Stucco or plaster is a soft, cement-like water-based material that is easy to carve when dry and mold when still wet. Its lightness makes it easy to affix to walls. Many 12th-century stucco figures survived in pristine condition because of the preserving dryness of the desert where they were found. Seljuk stucco figures were painted in bright colors of blue (powdered lapis lazuli), red (powdered ruby), and black colors, and were gilded with gold.

The figures were representations of power. In a royal palace setting, they represent figures related to the power of the empire, e.g. royal guards, royal viziers, courtiers or amir.

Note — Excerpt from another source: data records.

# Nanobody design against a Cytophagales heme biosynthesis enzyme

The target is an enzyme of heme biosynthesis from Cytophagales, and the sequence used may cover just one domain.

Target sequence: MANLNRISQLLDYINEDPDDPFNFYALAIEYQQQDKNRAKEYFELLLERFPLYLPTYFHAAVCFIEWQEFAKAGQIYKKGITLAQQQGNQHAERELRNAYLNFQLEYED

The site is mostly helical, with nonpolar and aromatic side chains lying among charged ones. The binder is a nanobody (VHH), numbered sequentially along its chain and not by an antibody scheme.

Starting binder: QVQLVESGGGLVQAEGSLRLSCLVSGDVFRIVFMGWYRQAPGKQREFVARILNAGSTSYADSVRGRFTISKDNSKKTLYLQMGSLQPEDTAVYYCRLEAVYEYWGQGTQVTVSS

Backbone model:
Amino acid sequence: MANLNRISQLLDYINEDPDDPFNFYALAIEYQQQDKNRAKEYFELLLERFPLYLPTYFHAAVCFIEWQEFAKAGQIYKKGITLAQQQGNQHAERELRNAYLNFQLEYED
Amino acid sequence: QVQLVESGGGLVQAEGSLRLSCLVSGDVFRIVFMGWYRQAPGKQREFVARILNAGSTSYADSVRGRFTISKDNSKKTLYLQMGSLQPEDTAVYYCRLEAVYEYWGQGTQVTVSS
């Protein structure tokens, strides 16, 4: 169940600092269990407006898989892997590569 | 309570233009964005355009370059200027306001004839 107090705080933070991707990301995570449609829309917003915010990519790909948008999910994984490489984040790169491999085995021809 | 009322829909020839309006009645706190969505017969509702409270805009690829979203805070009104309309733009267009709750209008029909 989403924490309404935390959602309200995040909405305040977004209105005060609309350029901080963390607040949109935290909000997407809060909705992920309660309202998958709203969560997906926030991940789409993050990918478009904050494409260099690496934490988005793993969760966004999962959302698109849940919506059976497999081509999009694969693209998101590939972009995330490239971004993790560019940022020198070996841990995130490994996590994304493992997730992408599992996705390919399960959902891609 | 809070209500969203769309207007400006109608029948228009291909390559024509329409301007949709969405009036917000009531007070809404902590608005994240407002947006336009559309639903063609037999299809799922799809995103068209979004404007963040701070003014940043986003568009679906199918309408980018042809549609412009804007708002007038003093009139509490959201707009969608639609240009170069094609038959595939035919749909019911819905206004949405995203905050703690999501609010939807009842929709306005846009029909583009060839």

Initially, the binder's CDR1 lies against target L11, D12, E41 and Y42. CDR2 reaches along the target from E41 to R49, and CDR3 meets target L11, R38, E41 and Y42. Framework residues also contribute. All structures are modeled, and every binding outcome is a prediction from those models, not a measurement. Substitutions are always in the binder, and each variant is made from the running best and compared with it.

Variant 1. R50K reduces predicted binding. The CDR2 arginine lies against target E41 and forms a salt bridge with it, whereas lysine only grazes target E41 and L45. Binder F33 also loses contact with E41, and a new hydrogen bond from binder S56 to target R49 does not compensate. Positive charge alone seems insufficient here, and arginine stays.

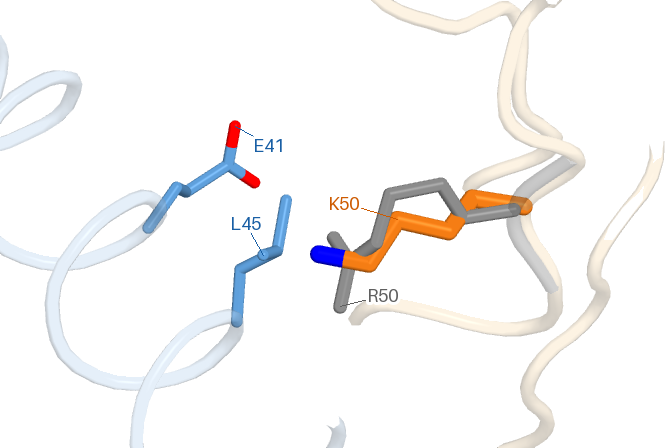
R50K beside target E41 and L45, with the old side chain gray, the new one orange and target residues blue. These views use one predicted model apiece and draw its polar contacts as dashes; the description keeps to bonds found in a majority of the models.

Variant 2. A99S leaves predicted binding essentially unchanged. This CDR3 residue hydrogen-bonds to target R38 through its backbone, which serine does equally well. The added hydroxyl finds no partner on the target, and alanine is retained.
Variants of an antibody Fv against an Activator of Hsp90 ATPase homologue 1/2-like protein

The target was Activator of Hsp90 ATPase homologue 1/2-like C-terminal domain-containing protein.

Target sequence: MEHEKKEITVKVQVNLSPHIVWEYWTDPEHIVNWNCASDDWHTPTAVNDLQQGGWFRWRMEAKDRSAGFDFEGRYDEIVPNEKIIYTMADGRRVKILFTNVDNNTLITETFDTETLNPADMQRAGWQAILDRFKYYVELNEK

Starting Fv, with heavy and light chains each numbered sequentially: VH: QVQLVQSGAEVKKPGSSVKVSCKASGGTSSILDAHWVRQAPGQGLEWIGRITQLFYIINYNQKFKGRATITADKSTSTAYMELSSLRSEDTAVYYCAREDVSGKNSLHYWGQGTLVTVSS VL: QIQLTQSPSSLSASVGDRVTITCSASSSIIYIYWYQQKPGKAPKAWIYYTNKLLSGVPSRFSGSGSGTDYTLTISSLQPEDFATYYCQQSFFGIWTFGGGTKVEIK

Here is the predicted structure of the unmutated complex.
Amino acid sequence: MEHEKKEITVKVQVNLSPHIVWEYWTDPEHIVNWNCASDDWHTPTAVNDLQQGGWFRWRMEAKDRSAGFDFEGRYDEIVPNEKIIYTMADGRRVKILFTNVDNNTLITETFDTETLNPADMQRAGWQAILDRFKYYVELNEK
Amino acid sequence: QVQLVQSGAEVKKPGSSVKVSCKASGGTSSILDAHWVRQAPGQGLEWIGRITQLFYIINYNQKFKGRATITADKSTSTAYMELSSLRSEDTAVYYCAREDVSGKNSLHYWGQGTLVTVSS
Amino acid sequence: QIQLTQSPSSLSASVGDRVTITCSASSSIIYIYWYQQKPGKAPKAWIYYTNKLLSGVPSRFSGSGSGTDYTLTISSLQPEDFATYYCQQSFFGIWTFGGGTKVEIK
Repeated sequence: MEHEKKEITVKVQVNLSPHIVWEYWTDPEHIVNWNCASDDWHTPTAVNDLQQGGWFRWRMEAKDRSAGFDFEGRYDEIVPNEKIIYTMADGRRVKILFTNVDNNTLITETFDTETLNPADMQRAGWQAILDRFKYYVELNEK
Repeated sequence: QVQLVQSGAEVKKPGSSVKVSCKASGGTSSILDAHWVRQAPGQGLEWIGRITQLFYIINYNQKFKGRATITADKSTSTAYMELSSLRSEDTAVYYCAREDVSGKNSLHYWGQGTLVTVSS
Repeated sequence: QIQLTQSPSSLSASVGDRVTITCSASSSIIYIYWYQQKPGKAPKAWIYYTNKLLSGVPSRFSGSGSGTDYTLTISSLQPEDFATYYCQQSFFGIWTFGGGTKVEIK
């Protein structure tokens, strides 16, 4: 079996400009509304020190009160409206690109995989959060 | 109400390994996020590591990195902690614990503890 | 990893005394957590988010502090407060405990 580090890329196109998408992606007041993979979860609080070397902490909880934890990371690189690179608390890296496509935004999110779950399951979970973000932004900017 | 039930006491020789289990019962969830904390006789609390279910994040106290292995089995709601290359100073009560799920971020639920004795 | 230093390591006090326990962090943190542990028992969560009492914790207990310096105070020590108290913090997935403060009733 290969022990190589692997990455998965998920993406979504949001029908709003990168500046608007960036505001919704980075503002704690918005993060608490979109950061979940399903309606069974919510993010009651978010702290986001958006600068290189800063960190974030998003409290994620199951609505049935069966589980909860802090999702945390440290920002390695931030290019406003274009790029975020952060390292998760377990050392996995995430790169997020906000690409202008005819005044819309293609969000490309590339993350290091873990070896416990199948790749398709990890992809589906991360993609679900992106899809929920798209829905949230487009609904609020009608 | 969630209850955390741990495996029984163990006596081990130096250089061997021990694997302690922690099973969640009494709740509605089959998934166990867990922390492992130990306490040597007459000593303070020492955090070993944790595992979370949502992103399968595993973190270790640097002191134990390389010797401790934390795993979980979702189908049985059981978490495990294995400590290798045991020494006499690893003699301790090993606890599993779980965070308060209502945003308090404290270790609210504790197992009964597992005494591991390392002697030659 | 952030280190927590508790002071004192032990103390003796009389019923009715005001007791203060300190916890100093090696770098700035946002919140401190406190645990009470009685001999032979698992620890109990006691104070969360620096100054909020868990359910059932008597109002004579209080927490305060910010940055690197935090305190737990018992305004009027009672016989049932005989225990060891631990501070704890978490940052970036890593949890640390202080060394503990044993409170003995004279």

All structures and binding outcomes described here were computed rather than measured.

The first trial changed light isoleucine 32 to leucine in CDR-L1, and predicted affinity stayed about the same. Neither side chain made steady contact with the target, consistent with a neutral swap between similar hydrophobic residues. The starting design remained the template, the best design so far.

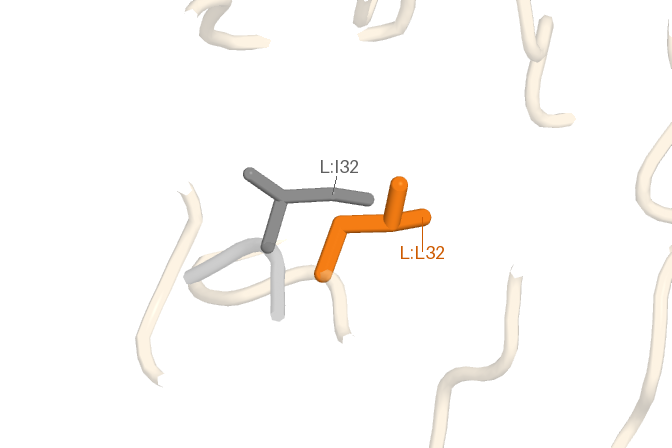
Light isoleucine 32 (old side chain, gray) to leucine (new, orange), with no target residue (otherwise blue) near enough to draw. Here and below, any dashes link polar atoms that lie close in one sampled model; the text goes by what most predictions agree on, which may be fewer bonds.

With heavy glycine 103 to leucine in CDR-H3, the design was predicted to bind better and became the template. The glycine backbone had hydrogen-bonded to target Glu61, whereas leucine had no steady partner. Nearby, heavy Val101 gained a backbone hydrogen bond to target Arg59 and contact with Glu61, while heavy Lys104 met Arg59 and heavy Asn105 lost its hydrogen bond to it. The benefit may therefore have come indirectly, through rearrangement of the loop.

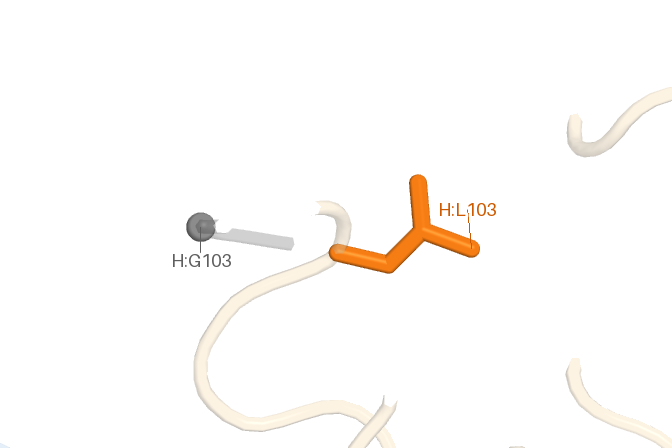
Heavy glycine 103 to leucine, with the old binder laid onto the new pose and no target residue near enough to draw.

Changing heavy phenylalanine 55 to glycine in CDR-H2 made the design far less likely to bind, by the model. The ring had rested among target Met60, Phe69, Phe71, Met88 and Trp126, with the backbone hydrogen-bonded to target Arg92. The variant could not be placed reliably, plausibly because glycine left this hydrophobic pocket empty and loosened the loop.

Warrior figures were depicted as clutching swords. They wear rich colored caftans, trousers, tiraz bands, and long boots. Royal figures were depicted wearing crowns. The two figures in the Metropolitan Museum of Art in New York are wearing crowns, one figure is wearing the winged crown, an ancient symbol of authority which was first recorded in a 3rd-century Sasanian coins. All of the Seljuk stucco figures have round faces with typical high cheekbones and almond-shaped eyes, known as the Turkic moon face, which reflect the indicating the Turkic and Mongol ethnic type. The stucco figures were usually displayed in a pomp and circumstance setting, enhancing the actual ceremonies that took place in the room where the figures were set.